If you're rolling deep — say, a college reunion or a big joint-family Diwali weekend — the bungalow is the power move. It fits a crowd, keeps everyone in one place, and gives you a common area where the card games and the gossip can happen without anyone retreating to separate buildings. Request it early, because there's only one and it books out fast during long weekends.

The outdoor swimming pool is the social hub of the resort, and honestly, it's where your group will spend most of the afternoon. It's not massive, but it's well-maintained and big enough that kids can splash at one end while adults pretend to relax at the other. Grab a drink, drag a chair poolside, and accept that this is the afternoon sorted. The surrounding greenery is thick and lush — the kind of panoramic Sahyadri backdrop that makes your Instagram stories do all the talking for you.

They do guided stargazing sessions with actual experts, and it's the kind of thing that makes kids go quiet for twenty minutes — which alone is worth the trip.

The stargazing programme is the detail that separates Pegasus from the dozens of other resorts along this stretch. They bring in people who actually know what they're pointing at — planets, constellations, the works. On a clear night, away from Mumbai's light pollution, it's genuinely impressive. It's also the kind of low-effort group activity where nobody has to be athletic or competitive, which makes it perfect for mixed-age gatherings. Even the teenagers might look up from their phones.

Now, the honest bit. This is a resort on Tata Road in Khopoli, not a five-star in Alibaug. The in-room TVs exist but aren't the reason you're here. The food is serviceable resort fare — don't expect a revelatory meal, and if your group has specific dietary needs, call ahead rather than hoping for the best on arrival. The walls between the standard rooms aren't exactly soundproof, so if you're in an executive or deluxe room rather than a villa, keep the late-night volume in check or your neighbours will let you know. Villas and the bungalow don't have this problem — another reason to go that route if you can.
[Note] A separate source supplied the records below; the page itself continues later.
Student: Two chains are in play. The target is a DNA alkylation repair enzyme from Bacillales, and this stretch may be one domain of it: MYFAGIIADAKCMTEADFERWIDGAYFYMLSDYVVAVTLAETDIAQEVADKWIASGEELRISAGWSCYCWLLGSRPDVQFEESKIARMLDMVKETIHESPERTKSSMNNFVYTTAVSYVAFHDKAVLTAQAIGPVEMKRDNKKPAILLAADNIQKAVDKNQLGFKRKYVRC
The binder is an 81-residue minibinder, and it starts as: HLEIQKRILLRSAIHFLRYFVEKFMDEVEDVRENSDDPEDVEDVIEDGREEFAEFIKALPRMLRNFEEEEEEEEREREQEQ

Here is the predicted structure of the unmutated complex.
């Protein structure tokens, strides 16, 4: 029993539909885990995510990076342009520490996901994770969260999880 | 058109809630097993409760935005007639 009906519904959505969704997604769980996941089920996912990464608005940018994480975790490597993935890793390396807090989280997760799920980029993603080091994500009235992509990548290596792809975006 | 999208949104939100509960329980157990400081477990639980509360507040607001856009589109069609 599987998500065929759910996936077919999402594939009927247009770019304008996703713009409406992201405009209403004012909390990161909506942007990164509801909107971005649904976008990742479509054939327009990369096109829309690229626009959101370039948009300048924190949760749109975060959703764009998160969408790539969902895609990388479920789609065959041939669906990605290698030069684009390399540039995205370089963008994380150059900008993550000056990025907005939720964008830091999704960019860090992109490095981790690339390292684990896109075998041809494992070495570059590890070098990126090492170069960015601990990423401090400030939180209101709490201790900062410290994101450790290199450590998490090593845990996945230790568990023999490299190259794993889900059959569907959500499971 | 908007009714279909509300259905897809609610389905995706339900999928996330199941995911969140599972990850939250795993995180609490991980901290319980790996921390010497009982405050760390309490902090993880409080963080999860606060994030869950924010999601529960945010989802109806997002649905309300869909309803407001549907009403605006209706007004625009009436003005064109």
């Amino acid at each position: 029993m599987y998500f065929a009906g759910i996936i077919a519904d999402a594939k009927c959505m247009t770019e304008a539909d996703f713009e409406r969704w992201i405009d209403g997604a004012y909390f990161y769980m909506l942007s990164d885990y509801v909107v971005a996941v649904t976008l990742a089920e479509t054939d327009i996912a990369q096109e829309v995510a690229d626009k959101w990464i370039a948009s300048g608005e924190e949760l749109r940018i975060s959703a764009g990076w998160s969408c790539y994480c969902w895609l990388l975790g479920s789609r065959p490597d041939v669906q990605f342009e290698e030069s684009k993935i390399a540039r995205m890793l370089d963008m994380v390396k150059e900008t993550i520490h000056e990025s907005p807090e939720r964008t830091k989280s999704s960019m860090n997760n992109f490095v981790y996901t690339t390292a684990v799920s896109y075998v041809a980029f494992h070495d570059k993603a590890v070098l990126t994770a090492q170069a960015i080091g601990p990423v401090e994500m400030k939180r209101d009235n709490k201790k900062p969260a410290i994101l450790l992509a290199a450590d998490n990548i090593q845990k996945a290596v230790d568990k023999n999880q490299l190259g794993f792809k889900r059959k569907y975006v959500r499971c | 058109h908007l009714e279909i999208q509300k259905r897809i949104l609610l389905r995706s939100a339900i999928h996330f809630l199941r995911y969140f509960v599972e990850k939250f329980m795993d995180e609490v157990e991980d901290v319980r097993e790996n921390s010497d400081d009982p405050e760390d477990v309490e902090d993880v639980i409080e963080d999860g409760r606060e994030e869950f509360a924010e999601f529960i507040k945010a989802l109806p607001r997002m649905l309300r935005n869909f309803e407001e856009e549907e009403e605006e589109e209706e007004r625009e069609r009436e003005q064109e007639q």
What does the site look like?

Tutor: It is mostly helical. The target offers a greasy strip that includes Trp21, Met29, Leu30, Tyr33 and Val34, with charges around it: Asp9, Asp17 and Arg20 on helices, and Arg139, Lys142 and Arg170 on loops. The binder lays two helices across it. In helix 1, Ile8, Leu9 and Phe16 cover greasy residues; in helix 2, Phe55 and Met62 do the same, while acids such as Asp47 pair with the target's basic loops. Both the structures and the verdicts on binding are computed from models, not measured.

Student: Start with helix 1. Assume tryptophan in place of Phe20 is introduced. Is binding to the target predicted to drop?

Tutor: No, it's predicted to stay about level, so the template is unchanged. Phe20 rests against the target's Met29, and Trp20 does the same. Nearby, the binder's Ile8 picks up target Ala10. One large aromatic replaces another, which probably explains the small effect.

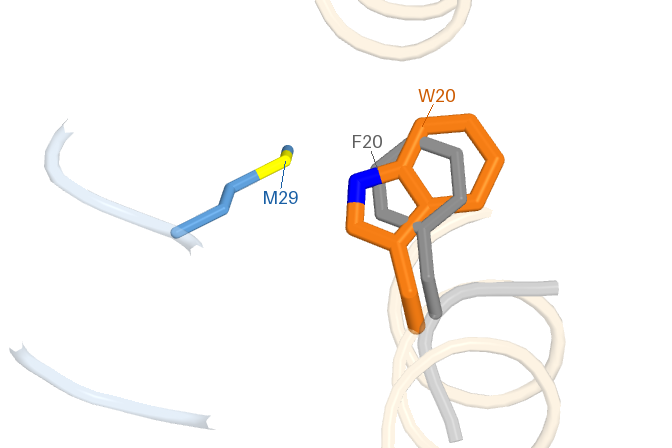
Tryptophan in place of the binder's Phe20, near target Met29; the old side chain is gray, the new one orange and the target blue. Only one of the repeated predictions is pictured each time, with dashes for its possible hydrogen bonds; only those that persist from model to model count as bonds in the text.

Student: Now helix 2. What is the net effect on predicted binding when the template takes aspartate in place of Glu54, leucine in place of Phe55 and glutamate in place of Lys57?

One thing nobody mentions online: the garden access from the villas is genuinely private, not the shared-lawn situation you get at most resorts in this price range. Morning coffee out there, with the hills doing their thing in the background, is the single best moment of the stay. It's quiet in a way that Mumbai physically cannot offer you.

Your plan

Book at least three weeks out for any long weekend or holiday — this place fills up with Mumbai and Pune families who already know about it. For a group of eight-plus, grab the bungalow or cluster a few villas together and ask the resort to put you in adjacent units. Skip the in-room TV entirely and lean into the pool and the stargazing. Bring your own snacks and drinks for the balcony — the resort allows it and your group will thank you at 10pm when someone wants chips. If you're driving from Mumbai, leave before 7am on Saturday or you'll spend an extra hour staring at the Expressway.

Book a villa or the bungalow, pack your own evening snacks, show up for the stargazing, and send the group chat a pin — this is the easiest weekend plan you'll make all year.